How many lines in the records below contain the word "lost"? Answer with the number and nothing else.

┌──

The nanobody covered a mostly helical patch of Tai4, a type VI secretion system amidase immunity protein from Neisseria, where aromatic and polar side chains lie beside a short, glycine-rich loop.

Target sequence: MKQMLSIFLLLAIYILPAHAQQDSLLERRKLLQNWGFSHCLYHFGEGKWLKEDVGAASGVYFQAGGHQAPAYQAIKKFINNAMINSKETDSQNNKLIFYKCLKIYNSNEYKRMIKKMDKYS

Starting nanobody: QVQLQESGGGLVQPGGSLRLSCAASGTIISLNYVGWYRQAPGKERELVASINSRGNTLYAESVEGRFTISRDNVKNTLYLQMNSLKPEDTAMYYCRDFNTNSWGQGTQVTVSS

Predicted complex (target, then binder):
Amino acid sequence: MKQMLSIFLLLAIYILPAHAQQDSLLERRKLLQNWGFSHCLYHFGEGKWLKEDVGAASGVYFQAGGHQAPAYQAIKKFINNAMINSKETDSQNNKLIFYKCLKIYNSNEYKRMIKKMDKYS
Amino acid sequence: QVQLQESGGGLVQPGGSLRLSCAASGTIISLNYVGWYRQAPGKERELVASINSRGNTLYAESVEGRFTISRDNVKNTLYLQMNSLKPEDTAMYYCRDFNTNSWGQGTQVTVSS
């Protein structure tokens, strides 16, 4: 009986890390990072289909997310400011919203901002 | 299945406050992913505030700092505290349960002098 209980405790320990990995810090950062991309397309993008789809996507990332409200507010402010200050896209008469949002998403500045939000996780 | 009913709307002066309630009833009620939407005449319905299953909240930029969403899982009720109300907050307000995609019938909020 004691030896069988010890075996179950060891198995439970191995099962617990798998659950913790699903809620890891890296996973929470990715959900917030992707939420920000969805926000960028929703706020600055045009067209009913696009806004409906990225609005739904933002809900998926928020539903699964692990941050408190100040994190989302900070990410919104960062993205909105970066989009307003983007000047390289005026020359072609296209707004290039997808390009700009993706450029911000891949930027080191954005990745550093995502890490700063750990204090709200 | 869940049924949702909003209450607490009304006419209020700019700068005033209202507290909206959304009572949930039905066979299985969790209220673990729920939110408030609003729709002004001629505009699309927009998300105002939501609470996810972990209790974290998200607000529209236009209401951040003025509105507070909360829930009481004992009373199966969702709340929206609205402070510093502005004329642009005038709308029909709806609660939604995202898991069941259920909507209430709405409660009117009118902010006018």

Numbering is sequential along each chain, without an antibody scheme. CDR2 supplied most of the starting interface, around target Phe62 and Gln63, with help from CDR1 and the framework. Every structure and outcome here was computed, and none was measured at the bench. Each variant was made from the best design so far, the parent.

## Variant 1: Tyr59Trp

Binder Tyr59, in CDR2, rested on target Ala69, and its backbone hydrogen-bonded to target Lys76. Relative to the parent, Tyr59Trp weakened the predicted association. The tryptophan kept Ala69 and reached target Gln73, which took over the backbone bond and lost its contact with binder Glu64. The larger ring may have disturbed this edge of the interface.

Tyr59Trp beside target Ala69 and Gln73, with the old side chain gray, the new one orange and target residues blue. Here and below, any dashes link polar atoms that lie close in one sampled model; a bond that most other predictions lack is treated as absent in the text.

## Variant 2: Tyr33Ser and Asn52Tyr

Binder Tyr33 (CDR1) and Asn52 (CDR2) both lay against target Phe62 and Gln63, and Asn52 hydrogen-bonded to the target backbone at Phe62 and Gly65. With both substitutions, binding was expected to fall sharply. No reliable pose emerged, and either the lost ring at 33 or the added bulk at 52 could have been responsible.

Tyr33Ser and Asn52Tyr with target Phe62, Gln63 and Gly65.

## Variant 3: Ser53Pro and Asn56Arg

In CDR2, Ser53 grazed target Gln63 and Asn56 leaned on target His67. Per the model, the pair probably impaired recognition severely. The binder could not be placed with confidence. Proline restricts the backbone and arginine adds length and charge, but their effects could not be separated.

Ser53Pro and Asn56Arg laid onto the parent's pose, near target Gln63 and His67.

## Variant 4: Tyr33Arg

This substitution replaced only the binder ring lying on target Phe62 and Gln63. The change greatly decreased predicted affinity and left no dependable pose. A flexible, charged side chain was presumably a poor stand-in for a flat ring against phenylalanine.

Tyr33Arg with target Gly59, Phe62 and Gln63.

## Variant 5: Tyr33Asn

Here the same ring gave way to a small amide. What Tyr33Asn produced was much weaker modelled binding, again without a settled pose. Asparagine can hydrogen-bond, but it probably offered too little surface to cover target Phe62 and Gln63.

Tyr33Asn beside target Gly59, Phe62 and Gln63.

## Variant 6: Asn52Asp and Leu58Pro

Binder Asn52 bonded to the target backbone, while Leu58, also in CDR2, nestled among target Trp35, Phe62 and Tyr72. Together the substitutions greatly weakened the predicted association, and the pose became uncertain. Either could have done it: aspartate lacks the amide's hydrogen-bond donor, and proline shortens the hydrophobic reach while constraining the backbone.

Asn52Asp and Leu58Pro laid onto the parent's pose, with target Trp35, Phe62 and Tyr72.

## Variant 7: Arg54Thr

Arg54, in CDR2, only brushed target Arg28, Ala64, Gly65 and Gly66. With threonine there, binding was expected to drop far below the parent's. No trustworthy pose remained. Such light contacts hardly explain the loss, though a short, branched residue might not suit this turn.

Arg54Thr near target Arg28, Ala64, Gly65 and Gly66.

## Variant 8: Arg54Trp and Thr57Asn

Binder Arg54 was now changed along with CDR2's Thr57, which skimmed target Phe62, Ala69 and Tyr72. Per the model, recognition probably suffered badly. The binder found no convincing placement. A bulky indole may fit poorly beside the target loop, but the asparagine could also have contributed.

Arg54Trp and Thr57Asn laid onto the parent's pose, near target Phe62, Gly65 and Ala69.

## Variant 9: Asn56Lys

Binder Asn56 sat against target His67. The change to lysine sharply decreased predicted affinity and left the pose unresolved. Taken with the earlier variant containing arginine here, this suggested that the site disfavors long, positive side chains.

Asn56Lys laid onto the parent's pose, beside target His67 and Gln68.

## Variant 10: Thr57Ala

└──

| FINISHED EXERCISE |
2